Work request: Copy, from the material below, every line in which the word "backward" can be found.

BEGIN Raw data

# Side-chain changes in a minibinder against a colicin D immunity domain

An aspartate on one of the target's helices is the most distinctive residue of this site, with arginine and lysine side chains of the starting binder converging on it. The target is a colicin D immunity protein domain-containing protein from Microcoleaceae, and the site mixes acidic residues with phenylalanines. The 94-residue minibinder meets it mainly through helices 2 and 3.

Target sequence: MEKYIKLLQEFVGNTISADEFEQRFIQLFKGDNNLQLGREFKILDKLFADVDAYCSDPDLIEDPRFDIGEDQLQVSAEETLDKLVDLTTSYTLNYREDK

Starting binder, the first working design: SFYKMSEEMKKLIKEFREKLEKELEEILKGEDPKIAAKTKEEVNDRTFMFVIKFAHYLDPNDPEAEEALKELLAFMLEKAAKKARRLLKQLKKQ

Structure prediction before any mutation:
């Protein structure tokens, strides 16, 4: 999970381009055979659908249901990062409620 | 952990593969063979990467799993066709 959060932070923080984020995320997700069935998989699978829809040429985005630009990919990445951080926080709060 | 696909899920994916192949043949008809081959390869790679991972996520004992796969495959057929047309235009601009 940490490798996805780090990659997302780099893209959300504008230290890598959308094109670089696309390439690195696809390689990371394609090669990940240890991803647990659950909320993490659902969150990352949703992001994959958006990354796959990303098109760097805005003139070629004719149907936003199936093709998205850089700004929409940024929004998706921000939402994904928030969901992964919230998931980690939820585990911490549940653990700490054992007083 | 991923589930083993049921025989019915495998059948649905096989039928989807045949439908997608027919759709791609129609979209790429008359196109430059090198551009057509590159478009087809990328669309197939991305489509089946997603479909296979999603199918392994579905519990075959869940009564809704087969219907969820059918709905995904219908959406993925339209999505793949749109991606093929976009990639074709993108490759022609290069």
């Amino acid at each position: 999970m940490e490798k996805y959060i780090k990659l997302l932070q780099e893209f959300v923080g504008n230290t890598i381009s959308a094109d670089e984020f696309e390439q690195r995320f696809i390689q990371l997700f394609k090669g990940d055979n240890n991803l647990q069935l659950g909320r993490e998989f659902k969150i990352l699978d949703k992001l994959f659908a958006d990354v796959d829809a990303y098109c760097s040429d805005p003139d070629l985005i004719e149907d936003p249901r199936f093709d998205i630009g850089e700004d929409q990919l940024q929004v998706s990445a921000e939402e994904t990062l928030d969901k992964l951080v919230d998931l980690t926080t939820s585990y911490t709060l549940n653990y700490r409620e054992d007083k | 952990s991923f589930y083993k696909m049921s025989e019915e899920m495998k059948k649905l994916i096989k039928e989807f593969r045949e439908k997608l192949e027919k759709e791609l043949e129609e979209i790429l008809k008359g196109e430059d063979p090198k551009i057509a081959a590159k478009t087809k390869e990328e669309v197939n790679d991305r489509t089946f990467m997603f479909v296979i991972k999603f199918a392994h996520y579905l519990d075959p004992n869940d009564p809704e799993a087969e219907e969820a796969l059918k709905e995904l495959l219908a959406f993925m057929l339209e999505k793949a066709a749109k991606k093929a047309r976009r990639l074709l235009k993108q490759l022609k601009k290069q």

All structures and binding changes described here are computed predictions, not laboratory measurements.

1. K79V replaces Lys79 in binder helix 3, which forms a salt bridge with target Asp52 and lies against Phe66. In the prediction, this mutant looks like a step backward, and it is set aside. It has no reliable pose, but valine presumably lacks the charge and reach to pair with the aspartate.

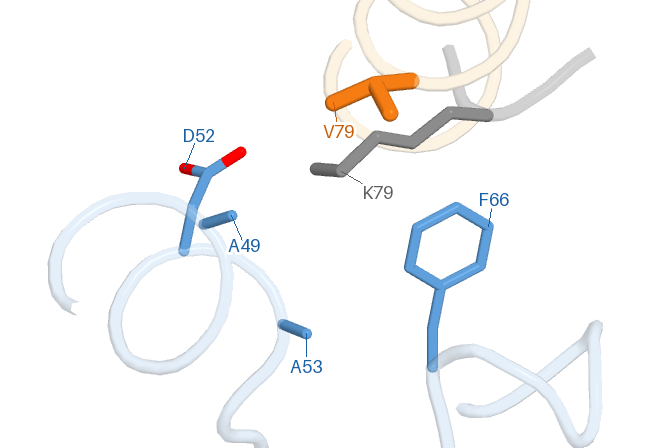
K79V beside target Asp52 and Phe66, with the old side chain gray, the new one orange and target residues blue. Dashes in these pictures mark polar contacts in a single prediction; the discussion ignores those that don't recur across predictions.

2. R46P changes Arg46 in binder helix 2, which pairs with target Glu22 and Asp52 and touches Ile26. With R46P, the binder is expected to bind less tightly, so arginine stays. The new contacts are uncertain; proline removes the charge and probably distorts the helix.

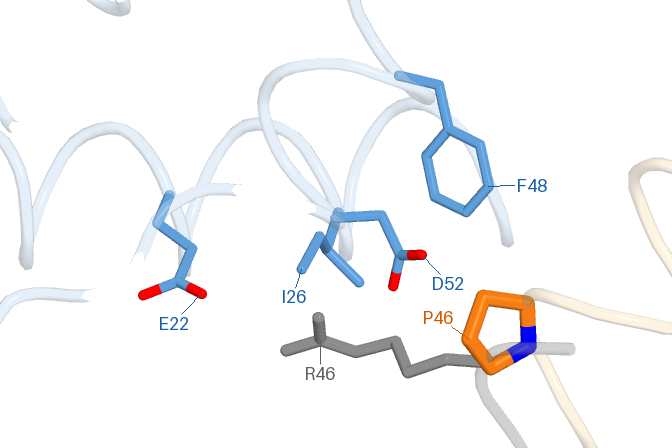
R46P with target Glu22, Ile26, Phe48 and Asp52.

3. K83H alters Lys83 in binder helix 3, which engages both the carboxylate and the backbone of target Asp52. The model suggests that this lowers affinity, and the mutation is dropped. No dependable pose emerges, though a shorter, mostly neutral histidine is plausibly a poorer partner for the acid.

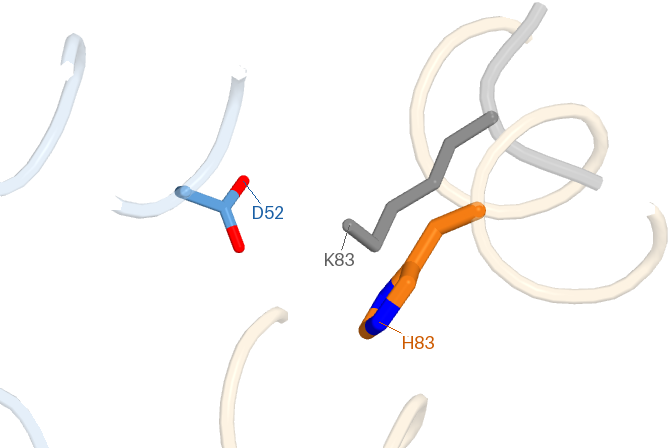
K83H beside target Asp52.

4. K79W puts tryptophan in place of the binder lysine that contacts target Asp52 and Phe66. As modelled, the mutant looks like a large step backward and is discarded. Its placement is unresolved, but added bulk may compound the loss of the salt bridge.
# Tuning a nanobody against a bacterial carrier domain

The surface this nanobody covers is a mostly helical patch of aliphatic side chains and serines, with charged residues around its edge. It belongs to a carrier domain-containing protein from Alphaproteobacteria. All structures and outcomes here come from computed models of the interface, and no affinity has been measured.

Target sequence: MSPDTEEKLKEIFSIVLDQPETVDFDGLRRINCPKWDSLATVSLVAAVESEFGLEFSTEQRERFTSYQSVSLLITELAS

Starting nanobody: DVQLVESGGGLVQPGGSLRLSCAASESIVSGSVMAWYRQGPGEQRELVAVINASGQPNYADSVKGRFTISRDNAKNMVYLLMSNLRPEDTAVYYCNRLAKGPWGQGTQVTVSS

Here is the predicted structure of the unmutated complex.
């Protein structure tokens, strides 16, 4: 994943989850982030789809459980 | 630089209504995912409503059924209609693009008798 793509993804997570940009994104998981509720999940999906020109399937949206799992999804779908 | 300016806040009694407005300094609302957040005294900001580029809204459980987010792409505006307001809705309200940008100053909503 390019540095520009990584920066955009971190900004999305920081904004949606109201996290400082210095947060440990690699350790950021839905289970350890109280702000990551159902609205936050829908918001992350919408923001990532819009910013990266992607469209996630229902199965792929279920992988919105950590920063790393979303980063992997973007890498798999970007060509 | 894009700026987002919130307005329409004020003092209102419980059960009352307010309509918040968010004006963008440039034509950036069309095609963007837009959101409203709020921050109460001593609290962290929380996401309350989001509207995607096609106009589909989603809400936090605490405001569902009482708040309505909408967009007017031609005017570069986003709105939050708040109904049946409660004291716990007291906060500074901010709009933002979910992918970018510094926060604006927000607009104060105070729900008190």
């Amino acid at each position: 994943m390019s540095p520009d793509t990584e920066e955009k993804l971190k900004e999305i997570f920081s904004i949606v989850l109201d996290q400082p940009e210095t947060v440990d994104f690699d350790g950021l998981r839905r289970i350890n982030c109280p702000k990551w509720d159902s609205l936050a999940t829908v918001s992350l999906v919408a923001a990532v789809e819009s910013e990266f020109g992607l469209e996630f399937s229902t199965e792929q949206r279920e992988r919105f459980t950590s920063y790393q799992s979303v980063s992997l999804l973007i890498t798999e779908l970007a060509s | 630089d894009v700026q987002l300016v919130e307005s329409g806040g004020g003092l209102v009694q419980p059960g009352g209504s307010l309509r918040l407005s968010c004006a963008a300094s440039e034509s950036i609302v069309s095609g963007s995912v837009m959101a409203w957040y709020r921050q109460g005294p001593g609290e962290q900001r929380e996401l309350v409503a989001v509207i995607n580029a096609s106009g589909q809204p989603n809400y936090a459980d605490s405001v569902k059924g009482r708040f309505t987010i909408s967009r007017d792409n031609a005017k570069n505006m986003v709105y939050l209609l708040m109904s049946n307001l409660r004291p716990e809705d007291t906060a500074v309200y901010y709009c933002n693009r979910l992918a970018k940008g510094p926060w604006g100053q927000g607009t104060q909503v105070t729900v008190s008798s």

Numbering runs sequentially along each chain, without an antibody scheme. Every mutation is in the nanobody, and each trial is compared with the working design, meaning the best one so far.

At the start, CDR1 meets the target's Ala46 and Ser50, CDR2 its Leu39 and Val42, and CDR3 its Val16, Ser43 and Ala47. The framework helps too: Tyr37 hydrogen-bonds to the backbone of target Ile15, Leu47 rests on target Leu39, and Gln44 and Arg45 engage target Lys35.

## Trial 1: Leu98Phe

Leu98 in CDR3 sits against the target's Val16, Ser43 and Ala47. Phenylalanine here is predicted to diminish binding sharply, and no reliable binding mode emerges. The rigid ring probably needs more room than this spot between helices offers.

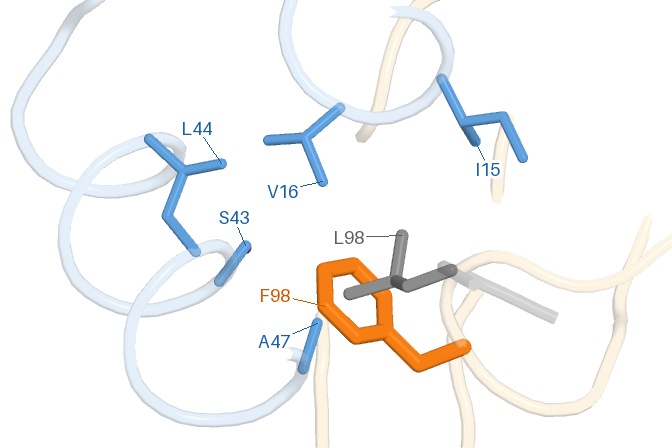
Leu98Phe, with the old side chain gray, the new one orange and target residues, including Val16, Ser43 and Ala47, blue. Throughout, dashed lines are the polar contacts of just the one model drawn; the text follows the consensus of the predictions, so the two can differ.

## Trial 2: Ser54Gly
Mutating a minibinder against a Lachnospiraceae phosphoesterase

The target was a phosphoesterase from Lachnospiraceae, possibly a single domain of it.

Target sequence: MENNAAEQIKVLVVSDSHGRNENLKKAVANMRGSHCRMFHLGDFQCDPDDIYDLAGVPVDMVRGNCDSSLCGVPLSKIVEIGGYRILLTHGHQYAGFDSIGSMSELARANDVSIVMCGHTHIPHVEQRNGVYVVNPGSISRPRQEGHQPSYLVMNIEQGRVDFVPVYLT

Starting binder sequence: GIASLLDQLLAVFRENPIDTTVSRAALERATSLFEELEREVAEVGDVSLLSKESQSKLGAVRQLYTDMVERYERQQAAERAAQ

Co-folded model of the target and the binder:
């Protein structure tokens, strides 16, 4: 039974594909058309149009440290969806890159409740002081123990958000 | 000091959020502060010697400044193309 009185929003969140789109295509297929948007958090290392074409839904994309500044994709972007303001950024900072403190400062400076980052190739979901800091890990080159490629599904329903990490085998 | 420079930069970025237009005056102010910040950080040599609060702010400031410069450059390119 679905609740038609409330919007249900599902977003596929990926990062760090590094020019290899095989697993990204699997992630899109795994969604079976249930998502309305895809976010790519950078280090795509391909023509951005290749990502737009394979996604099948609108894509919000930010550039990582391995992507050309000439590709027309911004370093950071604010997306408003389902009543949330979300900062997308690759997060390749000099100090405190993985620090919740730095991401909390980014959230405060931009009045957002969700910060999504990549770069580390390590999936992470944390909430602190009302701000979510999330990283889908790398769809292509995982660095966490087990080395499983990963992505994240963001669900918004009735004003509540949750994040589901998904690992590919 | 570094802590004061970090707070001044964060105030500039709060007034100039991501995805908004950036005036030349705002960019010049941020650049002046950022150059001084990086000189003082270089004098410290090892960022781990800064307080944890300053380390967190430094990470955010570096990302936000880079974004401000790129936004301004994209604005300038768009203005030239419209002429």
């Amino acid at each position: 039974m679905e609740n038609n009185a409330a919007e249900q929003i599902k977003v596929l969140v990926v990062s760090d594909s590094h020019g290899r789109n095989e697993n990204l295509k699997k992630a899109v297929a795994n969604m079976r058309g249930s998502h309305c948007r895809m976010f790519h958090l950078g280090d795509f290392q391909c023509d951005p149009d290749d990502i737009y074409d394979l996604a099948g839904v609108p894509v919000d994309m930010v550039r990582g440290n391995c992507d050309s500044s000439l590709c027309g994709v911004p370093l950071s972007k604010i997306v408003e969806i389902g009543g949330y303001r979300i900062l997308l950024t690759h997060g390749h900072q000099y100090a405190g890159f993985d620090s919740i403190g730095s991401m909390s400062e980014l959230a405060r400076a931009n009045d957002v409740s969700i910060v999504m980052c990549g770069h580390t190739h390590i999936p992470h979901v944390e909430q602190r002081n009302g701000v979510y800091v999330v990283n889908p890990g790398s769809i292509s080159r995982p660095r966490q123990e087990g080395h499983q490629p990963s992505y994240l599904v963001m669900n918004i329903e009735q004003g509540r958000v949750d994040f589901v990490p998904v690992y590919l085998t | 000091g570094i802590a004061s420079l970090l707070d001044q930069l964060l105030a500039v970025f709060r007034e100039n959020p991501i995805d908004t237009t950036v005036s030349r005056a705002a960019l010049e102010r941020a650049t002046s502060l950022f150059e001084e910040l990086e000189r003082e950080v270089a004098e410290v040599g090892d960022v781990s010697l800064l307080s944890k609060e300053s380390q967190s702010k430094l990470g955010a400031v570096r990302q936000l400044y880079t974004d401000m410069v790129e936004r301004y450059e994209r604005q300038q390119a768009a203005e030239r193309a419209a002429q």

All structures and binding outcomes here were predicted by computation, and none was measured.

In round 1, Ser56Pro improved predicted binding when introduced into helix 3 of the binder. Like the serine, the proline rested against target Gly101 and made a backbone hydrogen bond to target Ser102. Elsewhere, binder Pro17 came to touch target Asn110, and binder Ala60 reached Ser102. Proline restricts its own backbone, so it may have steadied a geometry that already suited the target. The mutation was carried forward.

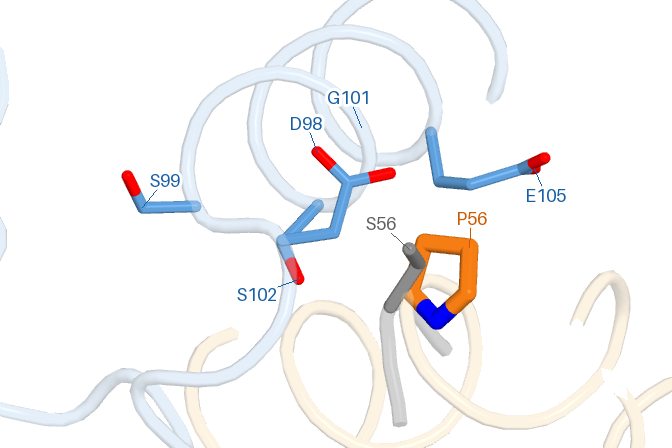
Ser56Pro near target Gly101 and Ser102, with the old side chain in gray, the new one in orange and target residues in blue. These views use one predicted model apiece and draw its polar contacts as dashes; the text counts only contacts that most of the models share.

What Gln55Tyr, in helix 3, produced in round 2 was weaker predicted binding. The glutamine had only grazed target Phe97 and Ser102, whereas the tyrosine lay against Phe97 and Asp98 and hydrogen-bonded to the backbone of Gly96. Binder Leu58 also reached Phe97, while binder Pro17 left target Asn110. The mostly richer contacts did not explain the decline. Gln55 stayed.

END Raw data

Task result:
1. K79V replaces Lys79 in binder helix 3, which forms a salt bridge with target Asp52 and lies against Phe66. In the prediction, this mutant looks like a step backward, and it is set aside. It has no reliable pose, but valine presumably lacks the charge and reach to pair with the aspartate.
4. K79W puts tryptophan in place of the binder lysine that contacts target Asp52 and Phe66. As modelled, the mutant looks like a large step backward and is discarded. Its placement is unresolved, but added bulk may compound the loss of the salt bridge.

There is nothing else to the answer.